Work order: Given the records underneath, please repeat exactly the lines from the line with "Lys28Glu, in the" through the line with "## Around the target's Tyr79", passing over any picture.

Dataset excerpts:
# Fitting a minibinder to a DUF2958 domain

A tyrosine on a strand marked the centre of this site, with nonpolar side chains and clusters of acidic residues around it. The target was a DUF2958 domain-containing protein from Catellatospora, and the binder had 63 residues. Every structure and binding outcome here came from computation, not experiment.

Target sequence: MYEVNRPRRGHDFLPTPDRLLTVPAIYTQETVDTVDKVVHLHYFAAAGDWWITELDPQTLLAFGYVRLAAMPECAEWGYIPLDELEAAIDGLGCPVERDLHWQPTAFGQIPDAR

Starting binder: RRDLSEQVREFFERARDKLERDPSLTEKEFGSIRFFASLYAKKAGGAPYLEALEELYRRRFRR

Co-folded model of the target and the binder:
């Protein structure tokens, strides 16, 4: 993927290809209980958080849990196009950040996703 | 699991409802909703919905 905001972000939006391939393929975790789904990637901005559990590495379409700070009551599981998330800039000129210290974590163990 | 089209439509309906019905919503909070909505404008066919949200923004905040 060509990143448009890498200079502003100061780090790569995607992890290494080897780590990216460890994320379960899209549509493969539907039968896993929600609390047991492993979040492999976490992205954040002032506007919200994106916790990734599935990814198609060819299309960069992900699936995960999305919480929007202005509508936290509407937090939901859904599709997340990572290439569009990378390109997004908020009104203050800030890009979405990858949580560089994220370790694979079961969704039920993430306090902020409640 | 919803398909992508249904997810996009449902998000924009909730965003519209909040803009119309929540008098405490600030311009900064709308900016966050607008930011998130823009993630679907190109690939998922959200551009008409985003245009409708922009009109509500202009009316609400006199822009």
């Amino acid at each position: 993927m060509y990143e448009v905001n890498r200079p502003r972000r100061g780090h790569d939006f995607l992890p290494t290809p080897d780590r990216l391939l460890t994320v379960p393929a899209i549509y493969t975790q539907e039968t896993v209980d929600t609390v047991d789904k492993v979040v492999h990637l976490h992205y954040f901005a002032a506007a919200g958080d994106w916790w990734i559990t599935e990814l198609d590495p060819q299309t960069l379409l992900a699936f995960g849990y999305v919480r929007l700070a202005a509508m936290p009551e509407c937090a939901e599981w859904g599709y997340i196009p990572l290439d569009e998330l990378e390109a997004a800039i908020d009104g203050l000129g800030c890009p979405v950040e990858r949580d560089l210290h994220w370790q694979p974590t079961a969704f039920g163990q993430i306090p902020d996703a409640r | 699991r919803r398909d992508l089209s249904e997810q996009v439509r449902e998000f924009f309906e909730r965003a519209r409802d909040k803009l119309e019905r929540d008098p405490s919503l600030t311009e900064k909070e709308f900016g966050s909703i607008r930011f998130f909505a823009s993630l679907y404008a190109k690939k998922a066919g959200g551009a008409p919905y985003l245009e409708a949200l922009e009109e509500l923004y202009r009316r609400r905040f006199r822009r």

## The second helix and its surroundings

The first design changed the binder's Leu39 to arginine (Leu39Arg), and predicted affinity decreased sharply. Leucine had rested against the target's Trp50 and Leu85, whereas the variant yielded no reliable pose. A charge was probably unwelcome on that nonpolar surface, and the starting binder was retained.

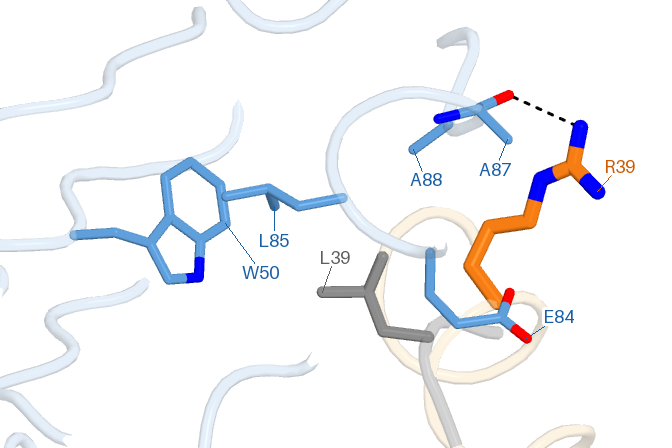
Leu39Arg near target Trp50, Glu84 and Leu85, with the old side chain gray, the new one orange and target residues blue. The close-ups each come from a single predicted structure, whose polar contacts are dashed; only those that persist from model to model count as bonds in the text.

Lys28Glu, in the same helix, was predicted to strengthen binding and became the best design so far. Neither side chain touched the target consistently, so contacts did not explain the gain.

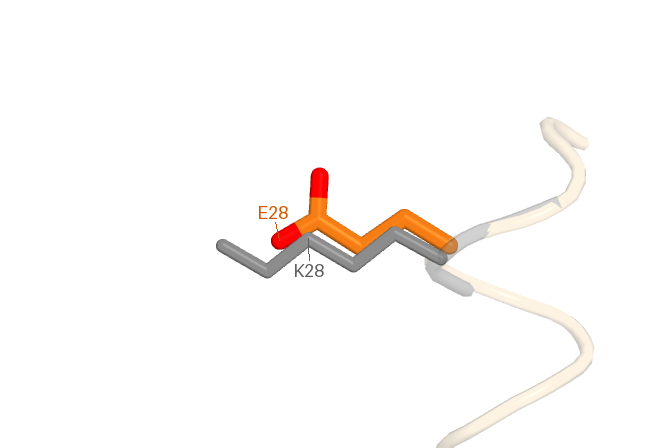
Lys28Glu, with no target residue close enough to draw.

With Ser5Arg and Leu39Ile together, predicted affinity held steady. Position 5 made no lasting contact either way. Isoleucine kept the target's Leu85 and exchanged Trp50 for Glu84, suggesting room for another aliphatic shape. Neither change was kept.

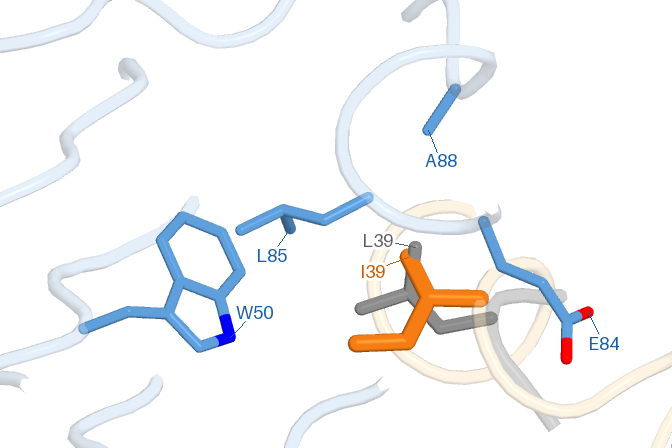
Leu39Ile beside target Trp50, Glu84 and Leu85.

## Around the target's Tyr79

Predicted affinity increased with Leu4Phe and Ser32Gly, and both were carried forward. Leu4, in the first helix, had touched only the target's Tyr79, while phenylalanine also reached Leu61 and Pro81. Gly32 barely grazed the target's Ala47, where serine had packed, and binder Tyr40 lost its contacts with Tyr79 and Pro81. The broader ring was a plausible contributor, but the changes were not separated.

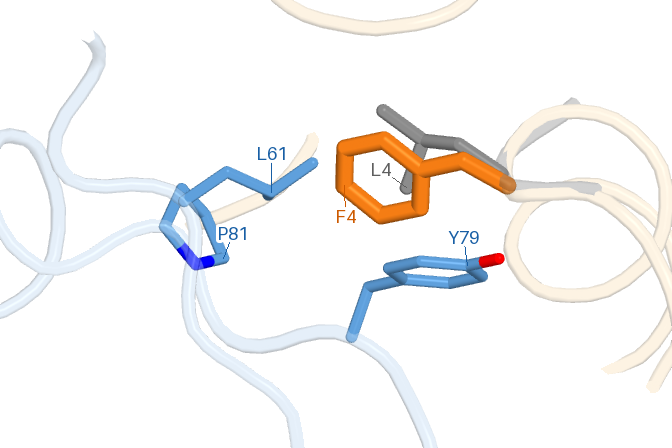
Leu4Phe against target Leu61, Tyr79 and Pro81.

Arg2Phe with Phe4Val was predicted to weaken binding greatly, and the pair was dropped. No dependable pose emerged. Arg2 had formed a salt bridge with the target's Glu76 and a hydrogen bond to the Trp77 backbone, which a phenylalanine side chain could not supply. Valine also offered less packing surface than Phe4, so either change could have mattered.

Solution:
Lys28Glu, in the same helix, was predicted to strengthen binding and became the best design so far. Neither side chain touched the target consistently, so contacts did not explain the gain.

Lys28Glu, with no target residue close enough to draw.

With Ser5Arg and Leu39Ile together, predicted affinity held steady. Position 5 made no lasting contact either way. Isoleucine kept the target's Leu85 and exchanged Trp50 for Glu84, suggesting room for another aliphatic shape. Neither change was kept.

Leu39Ile beside target Trp50, Glu84 and Leu85.

## Around the target's Tyr79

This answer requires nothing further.